Exercise details:
Exactly how many lines in this material contain the string "MAAVSSVDQATPDTSAAGGVLLHEQVRSSNVRSVGYSPEERVLEVAFHSGGVYRYDNVPADVHRALMRAPSKGGFLARSVKGRYSYRQVSG"? Reply with the number alone.

Exercise inputs:

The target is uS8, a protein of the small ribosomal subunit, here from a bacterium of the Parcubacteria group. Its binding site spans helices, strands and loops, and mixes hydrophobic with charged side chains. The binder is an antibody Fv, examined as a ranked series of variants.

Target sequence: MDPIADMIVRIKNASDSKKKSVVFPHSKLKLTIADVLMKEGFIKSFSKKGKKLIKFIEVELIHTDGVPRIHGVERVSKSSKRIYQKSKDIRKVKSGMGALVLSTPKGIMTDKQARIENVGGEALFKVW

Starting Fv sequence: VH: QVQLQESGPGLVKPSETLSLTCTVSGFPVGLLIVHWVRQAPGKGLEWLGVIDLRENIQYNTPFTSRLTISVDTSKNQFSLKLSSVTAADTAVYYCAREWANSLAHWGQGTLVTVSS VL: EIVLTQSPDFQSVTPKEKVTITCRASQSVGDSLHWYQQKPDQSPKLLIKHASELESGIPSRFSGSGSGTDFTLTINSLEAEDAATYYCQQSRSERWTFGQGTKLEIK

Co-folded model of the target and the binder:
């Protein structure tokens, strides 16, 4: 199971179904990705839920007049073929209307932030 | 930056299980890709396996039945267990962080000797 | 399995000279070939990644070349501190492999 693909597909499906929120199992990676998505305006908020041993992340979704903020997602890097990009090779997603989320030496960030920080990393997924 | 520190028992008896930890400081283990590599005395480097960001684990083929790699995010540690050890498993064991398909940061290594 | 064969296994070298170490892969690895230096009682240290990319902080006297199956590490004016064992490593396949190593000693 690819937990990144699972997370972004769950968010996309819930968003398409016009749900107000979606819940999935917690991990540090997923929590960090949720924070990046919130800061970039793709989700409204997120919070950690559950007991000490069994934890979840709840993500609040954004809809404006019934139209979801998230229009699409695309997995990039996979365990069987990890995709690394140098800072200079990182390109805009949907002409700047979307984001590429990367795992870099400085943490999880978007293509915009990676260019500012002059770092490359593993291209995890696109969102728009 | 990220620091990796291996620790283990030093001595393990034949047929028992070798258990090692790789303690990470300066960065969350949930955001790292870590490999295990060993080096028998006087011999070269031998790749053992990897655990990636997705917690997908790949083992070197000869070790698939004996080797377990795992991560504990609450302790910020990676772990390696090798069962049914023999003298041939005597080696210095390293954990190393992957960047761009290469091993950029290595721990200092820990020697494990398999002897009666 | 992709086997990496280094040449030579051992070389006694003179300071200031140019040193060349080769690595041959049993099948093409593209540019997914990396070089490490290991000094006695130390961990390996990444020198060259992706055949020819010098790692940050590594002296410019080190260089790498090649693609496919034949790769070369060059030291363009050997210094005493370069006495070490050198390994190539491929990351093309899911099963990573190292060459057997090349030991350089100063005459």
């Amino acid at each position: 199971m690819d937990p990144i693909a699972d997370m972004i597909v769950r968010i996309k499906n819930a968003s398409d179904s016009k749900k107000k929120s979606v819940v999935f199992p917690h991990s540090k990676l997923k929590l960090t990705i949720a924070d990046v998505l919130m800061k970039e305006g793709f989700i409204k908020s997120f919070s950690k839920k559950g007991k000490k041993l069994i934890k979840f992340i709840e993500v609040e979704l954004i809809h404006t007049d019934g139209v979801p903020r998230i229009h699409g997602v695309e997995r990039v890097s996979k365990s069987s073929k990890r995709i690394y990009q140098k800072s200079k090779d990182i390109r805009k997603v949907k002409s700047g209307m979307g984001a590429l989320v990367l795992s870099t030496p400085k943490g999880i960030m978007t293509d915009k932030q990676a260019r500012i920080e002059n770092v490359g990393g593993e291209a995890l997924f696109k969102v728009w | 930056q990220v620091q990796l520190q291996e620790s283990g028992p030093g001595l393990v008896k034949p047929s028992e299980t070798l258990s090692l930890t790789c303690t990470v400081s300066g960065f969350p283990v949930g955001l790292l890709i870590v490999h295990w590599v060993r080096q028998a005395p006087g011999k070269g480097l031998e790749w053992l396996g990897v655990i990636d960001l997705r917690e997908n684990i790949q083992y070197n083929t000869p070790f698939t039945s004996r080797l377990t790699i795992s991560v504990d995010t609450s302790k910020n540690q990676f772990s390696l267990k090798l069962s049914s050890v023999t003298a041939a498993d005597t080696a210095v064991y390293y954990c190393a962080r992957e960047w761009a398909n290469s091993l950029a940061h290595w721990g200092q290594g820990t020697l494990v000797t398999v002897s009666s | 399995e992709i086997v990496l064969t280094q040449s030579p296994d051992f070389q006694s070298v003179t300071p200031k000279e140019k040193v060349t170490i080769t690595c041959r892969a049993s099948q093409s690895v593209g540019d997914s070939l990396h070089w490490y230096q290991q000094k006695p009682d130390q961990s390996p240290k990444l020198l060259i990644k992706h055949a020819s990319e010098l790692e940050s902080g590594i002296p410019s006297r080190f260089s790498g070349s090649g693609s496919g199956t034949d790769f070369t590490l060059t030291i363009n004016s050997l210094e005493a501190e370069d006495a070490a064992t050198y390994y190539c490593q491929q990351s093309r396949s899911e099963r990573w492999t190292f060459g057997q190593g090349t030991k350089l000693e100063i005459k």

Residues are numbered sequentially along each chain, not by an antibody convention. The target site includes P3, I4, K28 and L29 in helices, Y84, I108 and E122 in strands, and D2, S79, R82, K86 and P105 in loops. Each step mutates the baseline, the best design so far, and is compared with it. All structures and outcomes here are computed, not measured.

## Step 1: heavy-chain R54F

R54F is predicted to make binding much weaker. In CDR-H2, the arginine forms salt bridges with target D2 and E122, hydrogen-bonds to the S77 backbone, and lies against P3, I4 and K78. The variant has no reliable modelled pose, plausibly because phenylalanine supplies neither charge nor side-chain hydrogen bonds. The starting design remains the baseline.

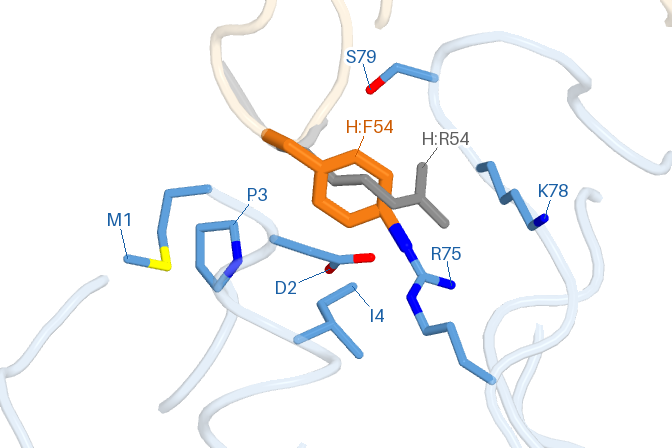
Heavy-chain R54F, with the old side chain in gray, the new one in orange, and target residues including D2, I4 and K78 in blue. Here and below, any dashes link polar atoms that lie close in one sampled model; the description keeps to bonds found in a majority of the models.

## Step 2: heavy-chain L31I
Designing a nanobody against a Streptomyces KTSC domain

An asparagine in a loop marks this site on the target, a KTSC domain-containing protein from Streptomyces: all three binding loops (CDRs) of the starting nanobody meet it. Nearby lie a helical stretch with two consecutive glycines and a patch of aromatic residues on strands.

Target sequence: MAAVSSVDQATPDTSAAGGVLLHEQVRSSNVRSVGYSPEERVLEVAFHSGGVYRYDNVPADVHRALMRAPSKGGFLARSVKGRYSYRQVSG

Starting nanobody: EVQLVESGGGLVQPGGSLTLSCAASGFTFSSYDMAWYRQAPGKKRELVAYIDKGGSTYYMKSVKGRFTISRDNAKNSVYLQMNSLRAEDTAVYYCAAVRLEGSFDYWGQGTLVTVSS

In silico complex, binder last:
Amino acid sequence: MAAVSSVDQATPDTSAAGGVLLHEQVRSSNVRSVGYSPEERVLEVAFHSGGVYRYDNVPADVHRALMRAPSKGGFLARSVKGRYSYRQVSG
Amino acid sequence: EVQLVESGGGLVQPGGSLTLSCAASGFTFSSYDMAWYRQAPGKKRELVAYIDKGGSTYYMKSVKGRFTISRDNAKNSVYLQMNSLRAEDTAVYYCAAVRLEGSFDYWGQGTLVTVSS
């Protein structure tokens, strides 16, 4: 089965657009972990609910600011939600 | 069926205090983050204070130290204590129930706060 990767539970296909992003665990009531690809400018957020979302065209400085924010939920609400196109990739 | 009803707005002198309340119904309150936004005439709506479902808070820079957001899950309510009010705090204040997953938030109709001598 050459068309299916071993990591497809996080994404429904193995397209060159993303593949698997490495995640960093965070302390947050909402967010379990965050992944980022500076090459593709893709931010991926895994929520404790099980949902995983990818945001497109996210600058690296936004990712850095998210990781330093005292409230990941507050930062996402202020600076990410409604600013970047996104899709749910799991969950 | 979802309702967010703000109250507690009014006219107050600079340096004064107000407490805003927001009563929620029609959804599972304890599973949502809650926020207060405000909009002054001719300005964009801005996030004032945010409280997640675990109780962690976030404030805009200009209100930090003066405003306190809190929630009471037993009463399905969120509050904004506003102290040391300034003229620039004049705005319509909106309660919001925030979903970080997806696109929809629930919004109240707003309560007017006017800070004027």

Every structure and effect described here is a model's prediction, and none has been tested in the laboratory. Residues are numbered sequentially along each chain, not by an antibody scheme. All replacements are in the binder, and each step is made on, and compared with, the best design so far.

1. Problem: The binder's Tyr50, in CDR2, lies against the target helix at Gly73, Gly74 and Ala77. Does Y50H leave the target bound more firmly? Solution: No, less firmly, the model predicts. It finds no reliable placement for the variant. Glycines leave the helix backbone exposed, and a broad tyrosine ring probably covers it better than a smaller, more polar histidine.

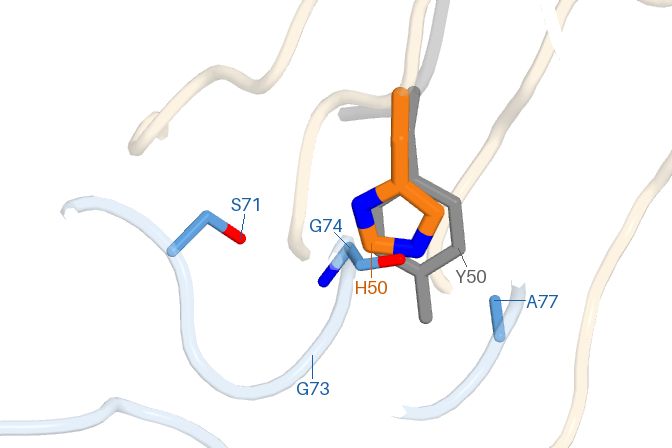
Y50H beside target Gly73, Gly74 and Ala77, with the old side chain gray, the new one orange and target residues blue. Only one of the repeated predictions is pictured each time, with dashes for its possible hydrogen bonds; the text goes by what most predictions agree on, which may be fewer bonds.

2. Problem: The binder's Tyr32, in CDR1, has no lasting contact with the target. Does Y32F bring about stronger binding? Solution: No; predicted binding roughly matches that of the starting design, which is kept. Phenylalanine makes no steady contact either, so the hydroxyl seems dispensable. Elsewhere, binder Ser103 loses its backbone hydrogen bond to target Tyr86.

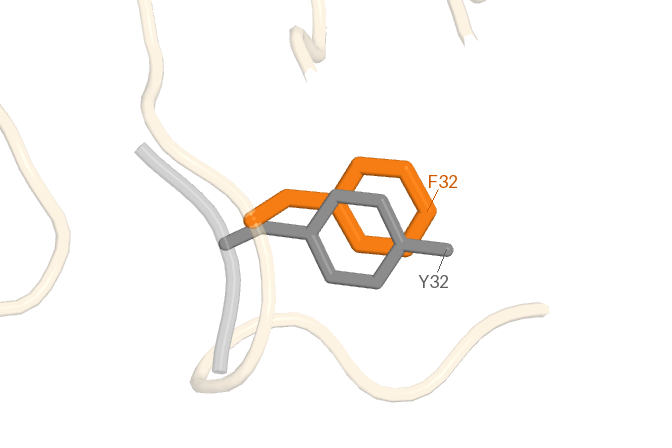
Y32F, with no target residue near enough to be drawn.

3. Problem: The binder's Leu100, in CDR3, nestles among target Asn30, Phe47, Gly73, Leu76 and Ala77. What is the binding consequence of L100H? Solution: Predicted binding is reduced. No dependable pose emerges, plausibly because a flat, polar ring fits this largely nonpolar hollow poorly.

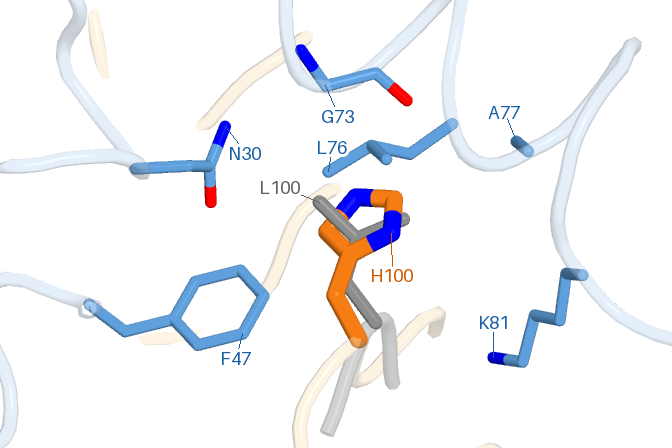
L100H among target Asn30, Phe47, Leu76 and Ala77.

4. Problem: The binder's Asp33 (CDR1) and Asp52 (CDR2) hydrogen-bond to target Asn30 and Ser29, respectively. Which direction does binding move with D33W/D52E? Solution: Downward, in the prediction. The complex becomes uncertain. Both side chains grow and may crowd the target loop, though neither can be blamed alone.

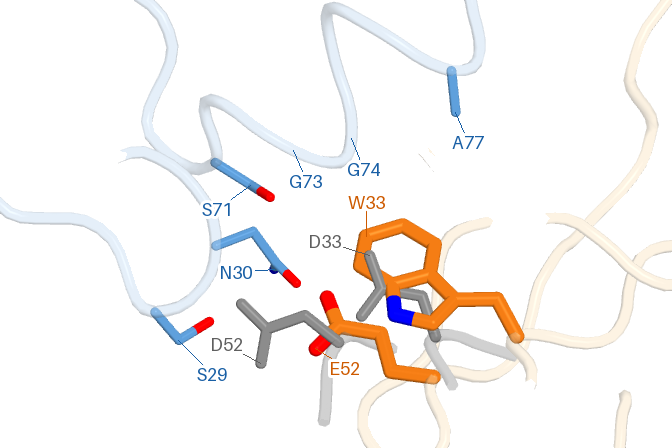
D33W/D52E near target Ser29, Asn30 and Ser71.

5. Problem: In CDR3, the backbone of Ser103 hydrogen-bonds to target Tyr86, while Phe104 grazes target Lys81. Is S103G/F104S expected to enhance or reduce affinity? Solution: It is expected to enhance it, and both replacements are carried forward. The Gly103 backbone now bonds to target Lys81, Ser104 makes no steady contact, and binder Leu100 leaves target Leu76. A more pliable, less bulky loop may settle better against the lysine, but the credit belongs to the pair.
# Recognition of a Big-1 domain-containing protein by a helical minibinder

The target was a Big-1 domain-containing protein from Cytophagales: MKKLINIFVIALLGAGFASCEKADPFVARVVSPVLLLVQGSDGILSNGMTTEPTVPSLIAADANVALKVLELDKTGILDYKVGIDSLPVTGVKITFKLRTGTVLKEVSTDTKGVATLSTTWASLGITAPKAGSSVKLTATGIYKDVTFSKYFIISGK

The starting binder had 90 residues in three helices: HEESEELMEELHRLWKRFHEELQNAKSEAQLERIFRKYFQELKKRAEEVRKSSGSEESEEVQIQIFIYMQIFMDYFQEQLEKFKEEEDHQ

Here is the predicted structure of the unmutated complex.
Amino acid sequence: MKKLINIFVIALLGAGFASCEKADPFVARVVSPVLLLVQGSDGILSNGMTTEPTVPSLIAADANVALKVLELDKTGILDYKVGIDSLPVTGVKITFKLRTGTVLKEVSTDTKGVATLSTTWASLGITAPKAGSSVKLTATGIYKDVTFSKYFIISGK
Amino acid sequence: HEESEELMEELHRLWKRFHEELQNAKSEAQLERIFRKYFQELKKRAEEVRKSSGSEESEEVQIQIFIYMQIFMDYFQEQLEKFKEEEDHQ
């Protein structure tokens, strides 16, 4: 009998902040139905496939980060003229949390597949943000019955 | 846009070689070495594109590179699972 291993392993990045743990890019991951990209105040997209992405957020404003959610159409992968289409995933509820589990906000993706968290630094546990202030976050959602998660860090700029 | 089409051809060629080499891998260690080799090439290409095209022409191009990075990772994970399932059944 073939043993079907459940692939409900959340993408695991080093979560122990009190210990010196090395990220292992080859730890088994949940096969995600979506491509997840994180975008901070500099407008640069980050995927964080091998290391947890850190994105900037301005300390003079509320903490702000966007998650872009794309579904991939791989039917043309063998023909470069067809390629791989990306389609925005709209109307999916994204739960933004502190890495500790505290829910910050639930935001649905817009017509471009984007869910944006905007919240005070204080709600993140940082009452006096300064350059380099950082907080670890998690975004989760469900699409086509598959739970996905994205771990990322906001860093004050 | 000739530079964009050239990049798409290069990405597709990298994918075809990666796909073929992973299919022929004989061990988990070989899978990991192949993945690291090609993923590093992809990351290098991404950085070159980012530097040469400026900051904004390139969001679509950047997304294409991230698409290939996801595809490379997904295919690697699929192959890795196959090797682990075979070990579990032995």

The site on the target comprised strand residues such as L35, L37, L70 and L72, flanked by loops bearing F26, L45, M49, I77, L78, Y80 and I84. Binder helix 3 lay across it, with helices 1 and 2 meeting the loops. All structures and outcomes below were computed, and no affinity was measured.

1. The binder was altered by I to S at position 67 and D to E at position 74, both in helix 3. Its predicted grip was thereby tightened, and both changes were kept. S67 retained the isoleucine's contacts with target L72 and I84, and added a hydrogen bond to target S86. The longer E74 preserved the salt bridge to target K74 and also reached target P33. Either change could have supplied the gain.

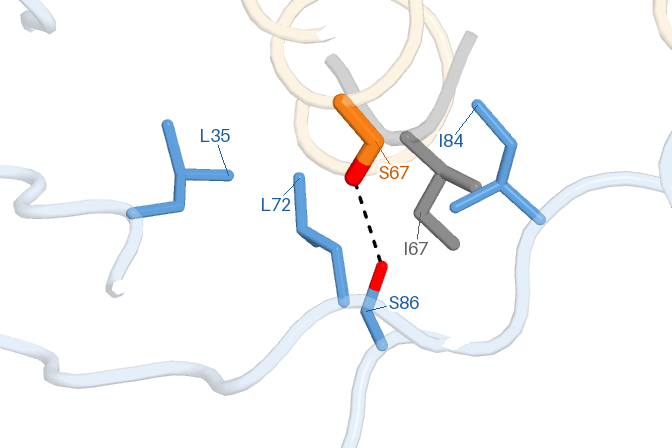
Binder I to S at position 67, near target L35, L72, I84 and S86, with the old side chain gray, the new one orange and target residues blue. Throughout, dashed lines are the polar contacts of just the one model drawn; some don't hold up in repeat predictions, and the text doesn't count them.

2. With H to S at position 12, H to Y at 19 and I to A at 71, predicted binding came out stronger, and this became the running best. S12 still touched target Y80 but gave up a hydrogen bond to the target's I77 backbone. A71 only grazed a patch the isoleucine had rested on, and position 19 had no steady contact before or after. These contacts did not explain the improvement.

Solved problem:
2